Problem requirements — Make a verbatim copy of the entries below; pictures stay out.

☆ ☆ ☆ ☆ ☆ ☆ ☆

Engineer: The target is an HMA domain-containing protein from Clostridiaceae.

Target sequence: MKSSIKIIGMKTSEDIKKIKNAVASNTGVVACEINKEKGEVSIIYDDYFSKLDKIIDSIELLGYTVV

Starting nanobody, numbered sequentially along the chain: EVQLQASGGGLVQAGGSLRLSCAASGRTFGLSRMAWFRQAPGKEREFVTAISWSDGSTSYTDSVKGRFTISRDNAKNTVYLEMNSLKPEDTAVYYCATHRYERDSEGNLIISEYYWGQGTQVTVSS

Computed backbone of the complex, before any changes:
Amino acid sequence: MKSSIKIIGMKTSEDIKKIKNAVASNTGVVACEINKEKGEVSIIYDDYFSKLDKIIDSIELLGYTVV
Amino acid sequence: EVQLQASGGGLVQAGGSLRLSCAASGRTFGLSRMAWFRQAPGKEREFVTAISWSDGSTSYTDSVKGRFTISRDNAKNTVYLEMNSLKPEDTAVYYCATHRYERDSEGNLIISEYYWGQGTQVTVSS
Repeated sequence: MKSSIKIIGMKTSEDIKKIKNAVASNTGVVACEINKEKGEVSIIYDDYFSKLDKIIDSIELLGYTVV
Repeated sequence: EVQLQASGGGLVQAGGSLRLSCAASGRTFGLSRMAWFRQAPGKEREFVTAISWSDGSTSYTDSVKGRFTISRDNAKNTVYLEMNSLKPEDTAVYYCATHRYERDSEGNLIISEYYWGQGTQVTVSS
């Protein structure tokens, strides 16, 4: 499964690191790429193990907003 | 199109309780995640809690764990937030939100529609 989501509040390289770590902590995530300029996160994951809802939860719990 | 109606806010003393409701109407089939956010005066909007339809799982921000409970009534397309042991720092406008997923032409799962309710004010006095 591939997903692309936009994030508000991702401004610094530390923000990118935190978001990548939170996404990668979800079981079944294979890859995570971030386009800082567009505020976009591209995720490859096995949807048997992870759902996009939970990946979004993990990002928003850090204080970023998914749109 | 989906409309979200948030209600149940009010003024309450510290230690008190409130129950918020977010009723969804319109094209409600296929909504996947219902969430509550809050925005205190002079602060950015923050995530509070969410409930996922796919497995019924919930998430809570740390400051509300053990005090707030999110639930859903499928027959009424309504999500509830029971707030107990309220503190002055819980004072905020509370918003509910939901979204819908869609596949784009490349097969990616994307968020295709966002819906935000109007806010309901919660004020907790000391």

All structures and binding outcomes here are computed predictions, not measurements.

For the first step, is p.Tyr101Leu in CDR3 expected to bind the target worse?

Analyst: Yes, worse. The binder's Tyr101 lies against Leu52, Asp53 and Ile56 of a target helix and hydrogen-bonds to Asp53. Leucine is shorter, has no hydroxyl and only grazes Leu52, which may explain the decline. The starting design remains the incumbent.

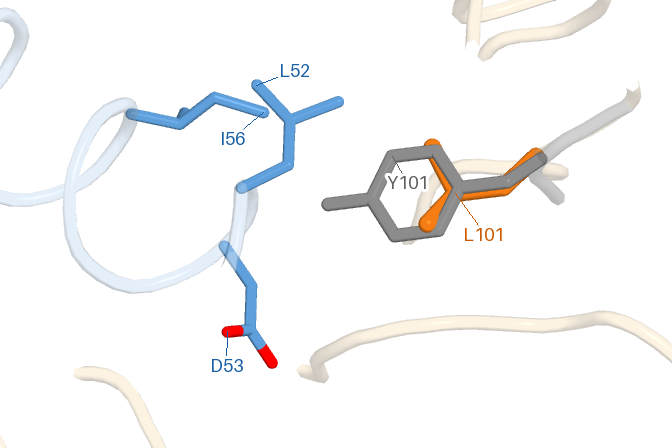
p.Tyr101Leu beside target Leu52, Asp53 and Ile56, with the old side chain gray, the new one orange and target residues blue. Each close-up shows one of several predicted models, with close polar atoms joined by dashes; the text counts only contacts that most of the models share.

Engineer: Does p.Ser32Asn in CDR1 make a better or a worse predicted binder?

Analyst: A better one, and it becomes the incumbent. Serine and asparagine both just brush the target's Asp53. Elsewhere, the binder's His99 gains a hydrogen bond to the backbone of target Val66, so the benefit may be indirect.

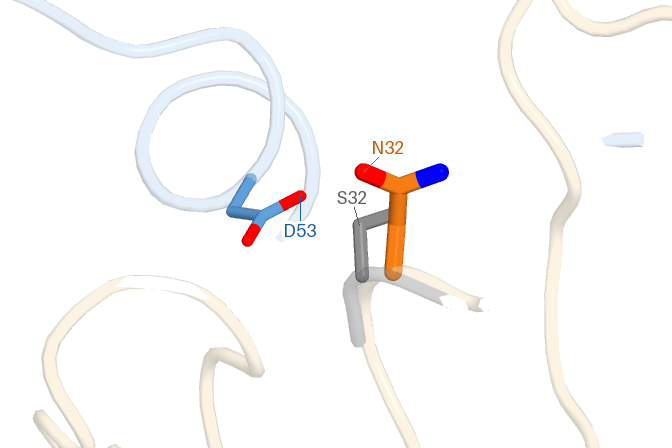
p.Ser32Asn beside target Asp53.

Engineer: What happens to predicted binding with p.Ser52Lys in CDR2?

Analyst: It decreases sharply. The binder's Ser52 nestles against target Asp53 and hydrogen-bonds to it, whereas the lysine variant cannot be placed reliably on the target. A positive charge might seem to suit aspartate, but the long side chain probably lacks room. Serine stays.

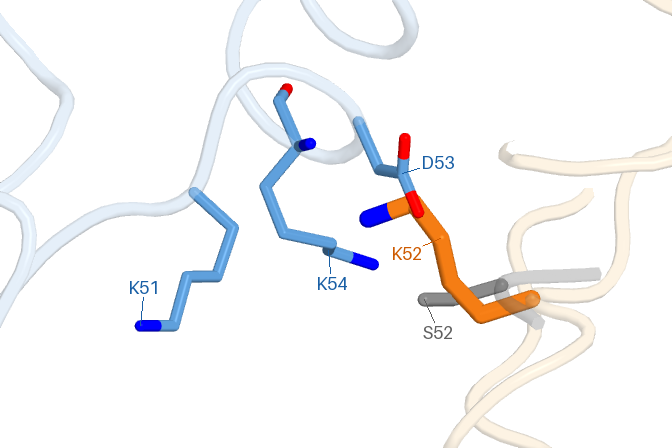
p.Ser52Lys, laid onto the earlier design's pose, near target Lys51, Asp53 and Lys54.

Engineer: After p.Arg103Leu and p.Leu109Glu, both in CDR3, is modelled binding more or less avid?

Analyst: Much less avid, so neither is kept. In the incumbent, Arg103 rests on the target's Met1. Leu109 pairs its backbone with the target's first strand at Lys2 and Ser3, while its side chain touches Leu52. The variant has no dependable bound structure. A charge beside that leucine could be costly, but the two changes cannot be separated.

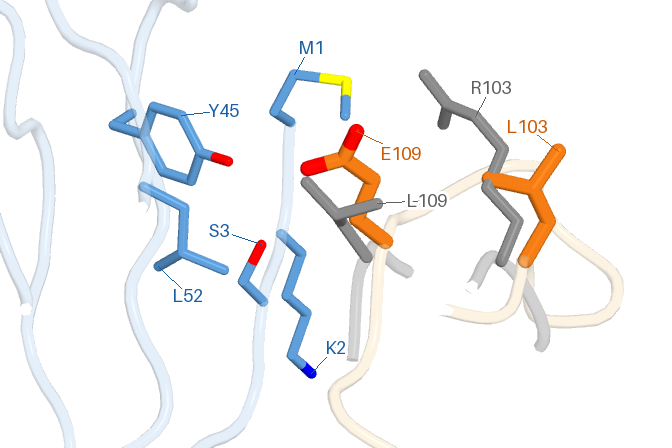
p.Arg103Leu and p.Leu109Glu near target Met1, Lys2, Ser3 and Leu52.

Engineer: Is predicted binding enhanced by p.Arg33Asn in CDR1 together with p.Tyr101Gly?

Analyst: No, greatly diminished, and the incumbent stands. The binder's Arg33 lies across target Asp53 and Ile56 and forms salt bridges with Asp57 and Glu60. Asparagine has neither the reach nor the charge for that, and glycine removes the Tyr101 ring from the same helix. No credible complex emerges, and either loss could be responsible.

☆ ☆ ☆ ☆ ☆ ☆ ☆

Task output —
Engineer: The target is an HMA domain-containing protein from Clostridiaceae.

Target sequence: MKSSIKIIGMKTSEDIKKIKNAVASNTGVVACEINKEKGEVSIIYDDYFSKLDKIIDSIELLGYTVV

Starting nanobody, numbered sequentially along the chain: EVQLQASGGGLVQAGGSLRLSCAASGRTFGLSRMAWFRQAPGKEREFVTAISWSDGSTSYTDSVKGRFTISRDNAKNTVYLEMNSLKPEDTAVYYCATHRYERDSEGNLIISEYYWGQGTQVTVSS

Computed backbone of the complex, before any changes:
Amino acid sequence: MKSSIKIIGMKTSEDIKKIKNAVASNTGVVACEINKEKGEVSIIYDDYFSKLDKIIDSIELLGYTVV
Amino acid sequence: EVQLQASGGGLVQAGGSLRLSCAASGRTFGLSRMAWFRQAPGKEREFVTAISWSDGSTSYTDSVKGRFTISRDNAKNTVYLEMNSLKPEDTAVYYCATHRYERDSEGNLIISEYYWGQGTQVTVSS
Repeated sequence: MKSSIKIIGMKTSEDIKKIKNAVASNTGVVACEINKEKGEVSIIYDDYFSKLDKIIDSIELLGYTVV
Repeated sequence: EVQLQASGGGLVQAGGSLRLSCAASGRTFGLSRMAWFRQAPGKEREFVTAISWSDGSTSYTDSVKGRFTISRDNAKNTVYLEMNSLKPEDTAVYYCATHRYERDSEGNLIISEYYWGQGTQVTVSS
């Protein structure tokens, strides 16, 4: 499964690191790429193990907003 | 199109309780995640809690764990937030939100529609 989501509040390289770590902590995530300029996160994951809802939860719990 | 109606806010003393409701109407089939956010005066909007339809799982921000409970009534397309042991720092406008997923032409799962309710004010006095 591939997903692309936009994030508000991702401004610094530390923000990118935190978001990548939170996404990668979800079981079944294979890859995570971030386009800082567009505020976009591209995720490859096995949807048997992870759902996009939970990946979004993990990002928003850090204080970023998914749109 | 989906409309979200948030209600149940009010003024309450510290230690008190409130129950918020977010009723969804319109094209409600296929909504996947219902969430509550809050925005205190002079602060950015923050995530509070969410409930996922796919497995019924919930998430809570740390400051509300053990005090707030999110639930859903499928027959009424309504999500509830029971707030107990309220503190002055819980004072905020509370918003509910939901979204819908869609596949784009490349097969990616994307968020295709966002819906935000109007806010309901919660004020907790000391």

All structures and binding outcomes here are computed predictions, not measurements.

For the first step, is p.Tyr101Leu in CDR3 expected to bind the target worse?

Analyst: Yes, worse. The binder's Tyr101 lies against Leu52, Asp53 and Ile56 of a target helix and hydrogen-bonds to Asp53. Leucine is shorter, has no hydroxyl and only grazes Leu52, which may explain the decline. The starting design remains the incumbent.

p.Tyr101Leu beside target Leu52, Asp53 and Ile56, with the old side chain gray, the new one orange and target residues blue. Each close-up shows one of several predicted models, with close polar atoms joined by dashes; the text counts only contacts that most of the models share.

Engineer: Does p.Ser32Asn in CDR1 make a better or a worse predicted binder?

Analyst: A better one, and it becomes the incumbent. Serine and asparagine both just brush the target's Asp53. Elsewhere, the binder's His99 gains a hydrogen bond to the backbone of target Val66, so the benefit may be indirect.

p.Ser32Asn beside target Asp53.

Engineer: What happens to predicted binding with p.Ser52Lys in CDR2?

Analyst: It decreases sharply. The binder's Ser52 nestles against target Asp53 and hydrogen-bonds to it, whereas the lysine variant cannot be placed reliably on the target. A positive charge might seem to suit aspartate, but the long side chain probably lacks room. Serine stays.

p.Ser52Lys, laid onto the earlier design's pose, near target Lys51, Asp53 and Lys54.

Engineer: After p.Arg103Leu and p.Leu109Glu, both in CDR3, is modelled binding more or less avid?

Analyst: Much less avid, so neither is kept. In the incumbent, Arg103 rests on the target's Met1. Leu109 pairs its backbone with the target's first strand at Lys2 and Ser3, while its side chain touches Leu52. The variant has no dependable bound structure. A charge beside that leucine could be costly, but the two changes cannot be separated.

p.Arg103Leu and p.Leu109Glu near target Met1, Lys2, Ser3 and Leu52.

Engineer: Is predicted binding enhanced by p.Arg33Asn in CDR1 together with p.Tyr101Gly?

Analyst: No, greatly diminished, and the incumbent stands. The binder's Arg33 lies across target Asp53 and Ile56 and forms salt bridges with Asp57 and Glu60. Asparagine has neither the reach nor the charge for that, and glycine removes the Tyr101 ring from the same helix. No credible complex emerges, and either loss could be responsible.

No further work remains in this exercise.